Life is one and the world is one, and all these questions are inter-linked. The population explosion; poverty; ignorance and disease, the pollution of our surroundings, the stockpiling of nuclear weapons and biological and chemical agents of destruction are all parts of a vicious circle. Each is important and urgent but dealing with them one by one would be wasted effort.

We must re-evaluate the fundamentals on which our respective civic societies are based and the ideals by which they are sustained. If there is to be a change of heart, a change of direction and methods of functioning, it is not an organization or a country — no matter how well intentioned — which can achieve it. There is no alternative to a cooperative approach on a global scale to the entire spectrum of our problems.

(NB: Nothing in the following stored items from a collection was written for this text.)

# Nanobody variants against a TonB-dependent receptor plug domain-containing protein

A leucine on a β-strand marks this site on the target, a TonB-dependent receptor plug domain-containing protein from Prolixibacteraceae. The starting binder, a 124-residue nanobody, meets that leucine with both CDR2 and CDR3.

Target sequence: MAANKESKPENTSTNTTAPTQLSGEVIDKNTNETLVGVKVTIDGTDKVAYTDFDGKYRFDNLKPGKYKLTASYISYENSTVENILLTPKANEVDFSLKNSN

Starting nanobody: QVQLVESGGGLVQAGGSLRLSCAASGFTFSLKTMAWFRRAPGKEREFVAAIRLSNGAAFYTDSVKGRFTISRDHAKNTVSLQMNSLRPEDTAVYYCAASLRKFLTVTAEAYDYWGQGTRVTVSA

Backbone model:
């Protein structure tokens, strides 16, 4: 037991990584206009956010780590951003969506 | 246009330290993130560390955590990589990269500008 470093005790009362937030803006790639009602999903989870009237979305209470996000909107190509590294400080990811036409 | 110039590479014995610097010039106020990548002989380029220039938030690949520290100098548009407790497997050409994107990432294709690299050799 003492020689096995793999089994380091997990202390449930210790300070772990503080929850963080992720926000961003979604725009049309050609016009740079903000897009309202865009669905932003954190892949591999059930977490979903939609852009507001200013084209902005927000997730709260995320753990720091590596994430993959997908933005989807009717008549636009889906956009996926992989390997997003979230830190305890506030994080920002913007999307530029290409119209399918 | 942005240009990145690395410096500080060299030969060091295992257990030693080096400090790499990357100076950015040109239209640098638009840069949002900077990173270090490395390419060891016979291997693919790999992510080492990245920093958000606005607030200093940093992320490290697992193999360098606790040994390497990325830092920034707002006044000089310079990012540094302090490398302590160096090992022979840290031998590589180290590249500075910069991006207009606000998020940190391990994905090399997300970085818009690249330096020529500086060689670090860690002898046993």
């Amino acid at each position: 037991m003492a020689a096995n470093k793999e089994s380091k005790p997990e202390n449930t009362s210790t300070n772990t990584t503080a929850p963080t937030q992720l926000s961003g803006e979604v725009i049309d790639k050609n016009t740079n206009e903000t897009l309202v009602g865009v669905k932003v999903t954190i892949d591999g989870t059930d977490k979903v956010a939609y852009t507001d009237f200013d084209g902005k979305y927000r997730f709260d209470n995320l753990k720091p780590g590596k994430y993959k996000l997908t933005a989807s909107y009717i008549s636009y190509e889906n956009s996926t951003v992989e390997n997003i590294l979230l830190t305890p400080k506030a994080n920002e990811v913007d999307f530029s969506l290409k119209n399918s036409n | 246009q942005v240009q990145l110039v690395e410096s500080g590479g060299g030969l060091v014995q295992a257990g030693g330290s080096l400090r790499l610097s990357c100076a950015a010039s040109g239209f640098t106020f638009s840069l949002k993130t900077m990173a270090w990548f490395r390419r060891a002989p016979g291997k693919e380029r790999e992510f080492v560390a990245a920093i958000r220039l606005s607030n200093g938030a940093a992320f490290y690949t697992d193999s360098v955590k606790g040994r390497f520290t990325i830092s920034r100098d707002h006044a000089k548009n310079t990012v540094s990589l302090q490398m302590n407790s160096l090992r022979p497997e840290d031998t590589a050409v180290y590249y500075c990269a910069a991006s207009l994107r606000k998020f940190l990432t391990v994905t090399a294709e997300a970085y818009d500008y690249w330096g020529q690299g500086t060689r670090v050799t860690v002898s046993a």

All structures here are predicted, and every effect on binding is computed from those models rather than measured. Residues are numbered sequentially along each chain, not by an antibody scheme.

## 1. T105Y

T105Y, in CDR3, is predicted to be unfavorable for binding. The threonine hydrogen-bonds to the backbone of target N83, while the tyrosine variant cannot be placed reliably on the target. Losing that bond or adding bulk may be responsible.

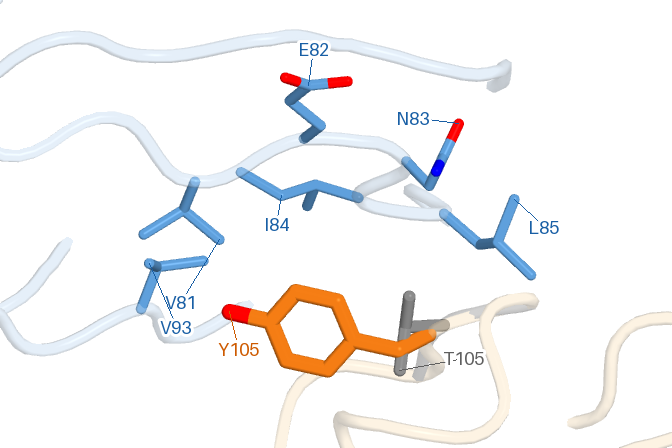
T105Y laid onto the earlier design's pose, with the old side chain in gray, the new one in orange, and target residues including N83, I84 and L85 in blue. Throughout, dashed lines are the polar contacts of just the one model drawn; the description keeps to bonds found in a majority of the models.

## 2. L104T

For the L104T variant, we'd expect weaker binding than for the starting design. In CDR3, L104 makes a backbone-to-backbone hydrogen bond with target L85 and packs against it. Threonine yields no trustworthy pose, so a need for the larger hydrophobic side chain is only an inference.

Modern man must re-establish an unbroken link with nature and with life. He must again learn to invoke the energy of growing things and to recognize, as did the ancients in India centuries ago, that one can take from the Earth and the atmosphere only so much as one puts back into them. In their hymn to Earth, the sages of the Atharva Veda chanted: “What of thee I dig out, let that quickly grow over, Let me not hit thy vitals, or thy heart.” So can man himself be vital and of good heart and conscious of his responsibility.
A Final Note
The Stockholm Conference gave the world UNEP, World Environment Day, CITES, and the World Heritage Convention. It placed the environment at the centre of international diplomacy for the first time. These are not small things.
But the question Indira Gandhi asked — “Will the growing awareness of one earth guide us to the concept of one humanity?” — has never been answered with a yes. Fifty-four World Environment Days later, on a planet 1.43°C warmer, with 3.6 billion people in climate-vulnerable conditions, the question stands exactly as she had posed it in 1972.